Section 9. The marriage of a person shall act as a revocation of a will made by him previous to such marriage, unless it appears from the will that it was made in contemplation thereof. If the will is made in the exercise of a power of appointment and the real and personal property subject to the appointment would not, without the appointment, pass to the persons who would have been entitled to it if it had been the estate and property of the testator making the appointment and he had died intestate, so much of the will as makes the appointment shall not be revoked by the marriage.

If, after executing a will, the testator shall be divorced or his marriage shall be annulled, the divorce or annulment shall revoke any disposition or appointment of property made by the will to the former spouse, any provision conferring a general or special power of appointment on the former spouse, and any nomination of the former spouse, as executor, trustee, conservator or guardian, unless the will shall expressly provide otherwise.

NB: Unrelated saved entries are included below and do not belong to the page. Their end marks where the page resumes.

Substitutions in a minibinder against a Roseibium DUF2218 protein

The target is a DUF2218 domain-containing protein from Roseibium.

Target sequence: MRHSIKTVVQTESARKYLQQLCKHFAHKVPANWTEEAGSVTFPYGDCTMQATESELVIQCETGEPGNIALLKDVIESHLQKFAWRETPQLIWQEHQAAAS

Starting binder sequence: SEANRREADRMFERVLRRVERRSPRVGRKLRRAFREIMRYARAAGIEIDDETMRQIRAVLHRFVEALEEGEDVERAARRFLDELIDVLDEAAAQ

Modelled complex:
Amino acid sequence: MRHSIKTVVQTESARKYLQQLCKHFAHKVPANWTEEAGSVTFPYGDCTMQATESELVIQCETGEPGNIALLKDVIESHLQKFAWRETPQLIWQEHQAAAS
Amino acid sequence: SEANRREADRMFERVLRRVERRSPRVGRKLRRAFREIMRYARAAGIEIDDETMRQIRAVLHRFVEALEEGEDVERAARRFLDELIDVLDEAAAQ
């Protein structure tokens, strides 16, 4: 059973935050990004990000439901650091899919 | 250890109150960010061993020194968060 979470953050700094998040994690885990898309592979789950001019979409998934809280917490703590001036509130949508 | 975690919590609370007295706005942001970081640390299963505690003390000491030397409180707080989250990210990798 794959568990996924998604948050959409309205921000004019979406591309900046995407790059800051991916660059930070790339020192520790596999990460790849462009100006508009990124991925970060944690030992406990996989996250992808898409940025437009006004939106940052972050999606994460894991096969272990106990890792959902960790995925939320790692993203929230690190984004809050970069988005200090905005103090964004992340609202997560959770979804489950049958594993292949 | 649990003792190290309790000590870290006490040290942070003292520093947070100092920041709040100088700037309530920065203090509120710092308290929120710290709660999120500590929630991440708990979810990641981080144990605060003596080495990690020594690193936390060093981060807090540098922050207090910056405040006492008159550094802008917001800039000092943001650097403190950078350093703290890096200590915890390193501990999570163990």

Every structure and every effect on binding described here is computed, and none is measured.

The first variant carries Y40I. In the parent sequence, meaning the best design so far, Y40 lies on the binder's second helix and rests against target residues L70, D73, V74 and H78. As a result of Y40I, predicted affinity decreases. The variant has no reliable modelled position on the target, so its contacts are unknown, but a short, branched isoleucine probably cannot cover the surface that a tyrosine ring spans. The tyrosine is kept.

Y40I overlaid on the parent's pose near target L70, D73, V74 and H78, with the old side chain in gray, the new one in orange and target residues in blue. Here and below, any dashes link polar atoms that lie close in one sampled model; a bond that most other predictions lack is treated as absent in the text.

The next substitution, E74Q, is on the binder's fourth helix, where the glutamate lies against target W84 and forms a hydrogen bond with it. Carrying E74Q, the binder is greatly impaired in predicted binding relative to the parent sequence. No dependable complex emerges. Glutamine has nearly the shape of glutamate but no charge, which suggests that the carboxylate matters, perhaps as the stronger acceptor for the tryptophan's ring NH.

Property prevented from passing to a former spouse because of revocation by divorce shall pass as if a former spouse had failed to survive the decedent, and other provisions conferring a power or office on the former spouse shall be interpreted as if the spouse had failed to survive the decedent. If provisions shall be revoked solely by this section, they shall be revived by the testator’s remarriage to the former spouse. A decree of separation which does not terminate the status of husband and wife is not a divorce for the purpose of this section.

This section shall not apply to a will made under the provisions of chapter one hundred and ninety-one B unless the will otherwise provides.